• **PROBLEM DESCRIPTION**: In the entries that follow, the lines from the one with "That arginine was" through the one with "The predicted binding" are the ones to write out, exactly and with both ends included. Nothing else should appear.

===== DATA RECORDS

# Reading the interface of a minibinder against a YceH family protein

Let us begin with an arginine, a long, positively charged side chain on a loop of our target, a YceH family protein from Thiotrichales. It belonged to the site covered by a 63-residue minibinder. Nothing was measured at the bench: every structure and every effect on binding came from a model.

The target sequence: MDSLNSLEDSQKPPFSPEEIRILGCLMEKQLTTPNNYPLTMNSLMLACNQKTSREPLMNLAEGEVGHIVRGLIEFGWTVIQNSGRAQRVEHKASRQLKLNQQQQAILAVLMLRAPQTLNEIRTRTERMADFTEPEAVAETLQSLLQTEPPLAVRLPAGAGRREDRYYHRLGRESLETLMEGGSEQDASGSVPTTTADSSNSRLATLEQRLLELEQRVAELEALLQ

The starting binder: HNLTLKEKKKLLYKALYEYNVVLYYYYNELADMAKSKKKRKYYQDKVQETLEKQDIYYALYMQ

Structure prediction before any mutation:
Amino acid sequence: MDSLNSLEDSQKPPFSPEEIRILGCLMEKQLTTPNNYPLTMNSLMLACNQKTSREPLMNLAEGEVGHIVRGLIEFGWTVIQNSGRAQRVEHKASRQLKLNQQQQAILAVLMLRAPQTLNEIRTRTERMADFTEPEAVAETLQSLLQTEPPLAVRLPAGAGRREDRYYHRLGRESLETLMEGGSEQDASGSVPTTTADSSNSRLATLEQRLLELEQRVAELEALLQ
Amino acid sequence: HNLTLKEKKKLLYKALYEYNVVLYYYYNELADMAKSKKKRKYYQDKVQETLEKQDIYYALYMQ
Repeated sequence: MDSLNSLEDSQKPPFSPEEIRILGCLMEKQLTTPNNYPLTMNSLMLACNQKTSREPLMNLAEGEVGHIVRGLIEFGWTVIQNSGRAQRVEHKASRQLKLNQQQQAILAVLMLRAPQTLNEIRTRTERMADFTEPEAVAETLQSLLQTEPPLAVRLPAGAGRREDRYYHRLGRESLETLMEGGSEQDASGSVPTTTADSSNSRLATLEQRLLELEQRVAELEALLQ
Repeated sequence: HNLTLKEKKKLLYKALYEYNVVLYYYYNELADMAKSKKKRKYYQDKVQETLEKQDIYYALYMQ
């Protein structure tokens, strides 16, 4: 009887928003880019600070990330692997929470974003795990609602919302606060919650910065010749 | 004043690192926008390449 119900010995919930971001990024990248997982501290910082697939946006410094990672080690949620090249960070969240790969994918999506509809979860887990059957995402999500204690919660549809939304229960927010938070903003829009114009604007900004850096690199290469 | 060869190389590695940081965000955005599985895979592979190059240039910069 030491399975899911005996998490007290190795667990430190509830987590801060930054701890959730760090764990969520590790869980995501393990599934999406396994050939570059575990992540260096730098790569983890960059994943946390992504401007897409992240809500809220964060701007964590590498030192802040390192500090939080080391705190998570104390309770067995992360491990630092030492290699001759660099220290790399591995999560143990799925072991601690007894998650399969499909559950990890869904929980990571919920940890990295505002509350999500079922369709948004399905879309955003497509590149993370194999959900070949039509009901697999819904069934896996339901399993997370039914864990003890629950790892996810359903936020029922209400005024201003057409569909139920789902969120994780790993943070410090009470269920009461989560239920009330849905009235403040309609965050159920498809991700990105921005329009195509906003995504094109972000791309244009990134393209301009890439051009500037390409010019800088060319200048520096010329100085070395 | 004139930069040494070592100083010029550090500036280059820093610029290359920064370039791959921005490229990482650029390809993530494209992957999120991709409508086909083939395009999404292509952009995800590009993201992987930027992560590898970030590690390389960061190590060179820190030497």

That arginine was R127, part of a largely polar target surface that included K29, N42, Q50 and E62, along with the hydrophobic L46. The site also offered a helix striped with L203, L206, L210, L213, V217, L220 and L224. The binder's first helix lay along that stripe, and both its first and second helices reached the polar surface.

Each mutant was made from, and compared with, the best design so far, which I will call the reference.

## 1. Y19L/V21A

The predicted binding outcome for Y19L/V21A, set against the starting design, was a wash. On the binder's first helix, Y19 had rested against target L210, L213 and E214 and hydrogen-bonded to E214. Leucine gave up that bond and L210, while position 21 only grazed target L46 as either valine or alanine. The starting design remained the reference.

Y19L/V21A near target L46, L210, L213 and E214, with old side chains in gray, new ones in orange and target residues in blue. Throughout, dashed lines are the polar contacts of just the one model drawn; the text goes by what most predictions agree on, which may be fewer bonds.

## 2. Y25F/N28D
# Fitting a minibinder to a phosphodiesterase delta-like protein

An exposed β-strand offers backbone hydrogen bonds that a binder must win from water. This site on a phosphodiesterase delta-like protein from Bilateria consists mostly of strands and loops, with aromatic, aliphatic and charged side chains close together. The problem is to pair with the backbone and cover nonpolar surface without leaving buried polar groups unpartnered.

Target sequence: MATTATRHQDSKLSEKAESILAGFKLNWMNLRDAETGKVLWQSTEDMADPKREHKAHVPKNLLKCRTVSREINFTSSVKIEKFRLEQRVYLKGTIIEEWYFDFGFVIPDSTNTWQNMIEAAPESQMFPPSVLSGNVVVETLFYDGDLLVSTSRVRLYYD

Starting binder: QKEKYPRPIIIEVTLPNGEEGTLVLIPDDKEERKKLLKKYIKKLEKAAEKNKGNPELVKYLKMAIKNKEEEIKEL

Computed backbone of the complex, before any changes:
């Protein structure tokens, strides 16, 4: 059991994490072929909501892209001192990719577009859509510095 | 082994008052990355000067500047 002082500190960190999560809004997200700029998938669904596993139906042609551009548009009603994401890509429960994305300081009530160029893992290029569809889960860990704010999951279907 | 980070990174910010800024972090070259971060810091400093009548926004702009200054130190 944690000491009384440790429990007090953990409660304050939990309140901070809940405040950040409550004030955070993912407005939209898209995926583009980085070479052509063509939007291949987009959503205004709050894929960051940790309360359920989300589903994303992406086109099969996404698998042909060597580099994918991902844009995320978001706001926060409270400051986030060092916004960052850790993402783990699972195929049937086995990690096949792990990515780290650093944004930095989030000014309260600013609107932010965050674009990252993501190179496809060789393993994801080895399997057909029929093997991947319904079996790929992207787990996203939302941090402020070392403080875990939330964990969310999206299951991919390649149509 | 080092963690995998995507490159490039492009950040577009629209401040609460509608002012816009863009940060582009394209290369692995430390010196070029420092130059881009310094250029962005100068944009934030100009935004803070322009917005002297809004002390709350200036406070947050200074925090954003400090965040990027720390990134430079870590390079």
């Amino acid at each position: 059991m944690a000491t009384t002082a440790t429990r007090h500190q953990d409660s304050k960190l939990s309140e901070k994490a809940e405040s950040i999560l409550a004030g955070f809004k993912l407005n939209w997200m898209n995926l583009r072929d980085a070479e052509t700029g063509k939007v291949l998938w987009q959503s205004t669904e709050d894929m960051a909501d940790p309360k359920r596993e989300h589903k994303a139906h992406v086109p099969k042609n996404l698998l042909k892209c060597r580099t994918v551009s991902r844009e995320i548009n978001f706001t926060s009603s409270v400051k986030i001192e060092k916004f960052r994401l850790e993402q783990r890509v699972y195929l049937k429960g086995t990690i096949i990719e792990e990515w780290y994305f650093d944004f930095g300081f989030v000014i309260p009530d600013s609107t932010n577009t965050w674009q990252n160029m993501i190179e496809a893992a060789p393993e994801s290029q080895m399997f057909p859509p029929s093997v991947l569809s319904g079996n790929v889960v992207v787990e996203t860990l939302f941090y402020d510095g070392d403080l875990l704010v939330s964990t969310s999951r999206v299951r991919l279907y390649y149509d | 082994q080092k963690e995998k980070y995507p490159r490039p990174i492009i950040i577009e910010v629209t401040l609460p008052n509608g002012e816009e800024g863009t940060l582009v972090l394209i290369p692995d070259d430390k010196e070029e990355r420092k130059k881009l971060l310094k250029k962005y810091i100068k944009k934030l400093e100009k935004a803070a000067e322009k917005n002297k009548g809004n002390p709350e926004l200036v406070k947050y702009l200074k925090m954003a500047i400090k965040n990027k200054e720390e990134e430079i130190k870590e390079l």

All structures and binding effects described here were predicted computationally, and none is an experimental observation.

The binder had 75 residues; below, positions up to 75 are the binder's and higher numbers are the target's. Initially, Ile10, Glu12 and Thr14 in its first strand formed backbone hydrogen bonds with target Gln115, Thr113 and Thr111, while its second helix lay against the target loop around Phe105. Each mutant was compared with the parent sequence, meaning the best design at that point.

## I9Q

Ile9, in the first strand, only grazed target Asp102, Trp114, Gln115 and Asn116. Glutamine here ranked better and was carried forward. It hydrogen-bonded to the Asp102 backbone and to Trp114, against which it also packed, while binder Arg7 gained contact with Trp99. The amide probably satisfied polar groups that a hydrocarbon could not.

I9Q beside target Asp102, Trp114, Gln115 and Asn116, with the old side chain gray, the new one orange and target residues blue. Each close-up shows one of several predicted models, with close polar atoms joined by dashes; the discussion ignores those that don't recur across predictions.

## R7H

==========

• **TASK OUTPUT**:
That arginine was R127, part of a largely polar target surface that included K29, N42, Q50 and E62, along with the hydrophobic L46. The site also offered a helix striped with L203, L206, L210, L213, V217, L220 and L224. The binder's first helix lay along that stripe, and both its first and second helices reached the polar surface.

Each mutant was made from, and compared with, the best design so far, which I will call the reference.

## 1. Y19L/V21A

The predicted binding outcome for Y19L/V21A, set against the starting design, was a wash. On the binder's first helix, Y19 had rested against target L210, L213 and E214 and hydrogen-bonded to E214. Leucine gave up that bond and L210, while position 21 only grazed target L46 as either valine or alanine. The starting design remained the reference.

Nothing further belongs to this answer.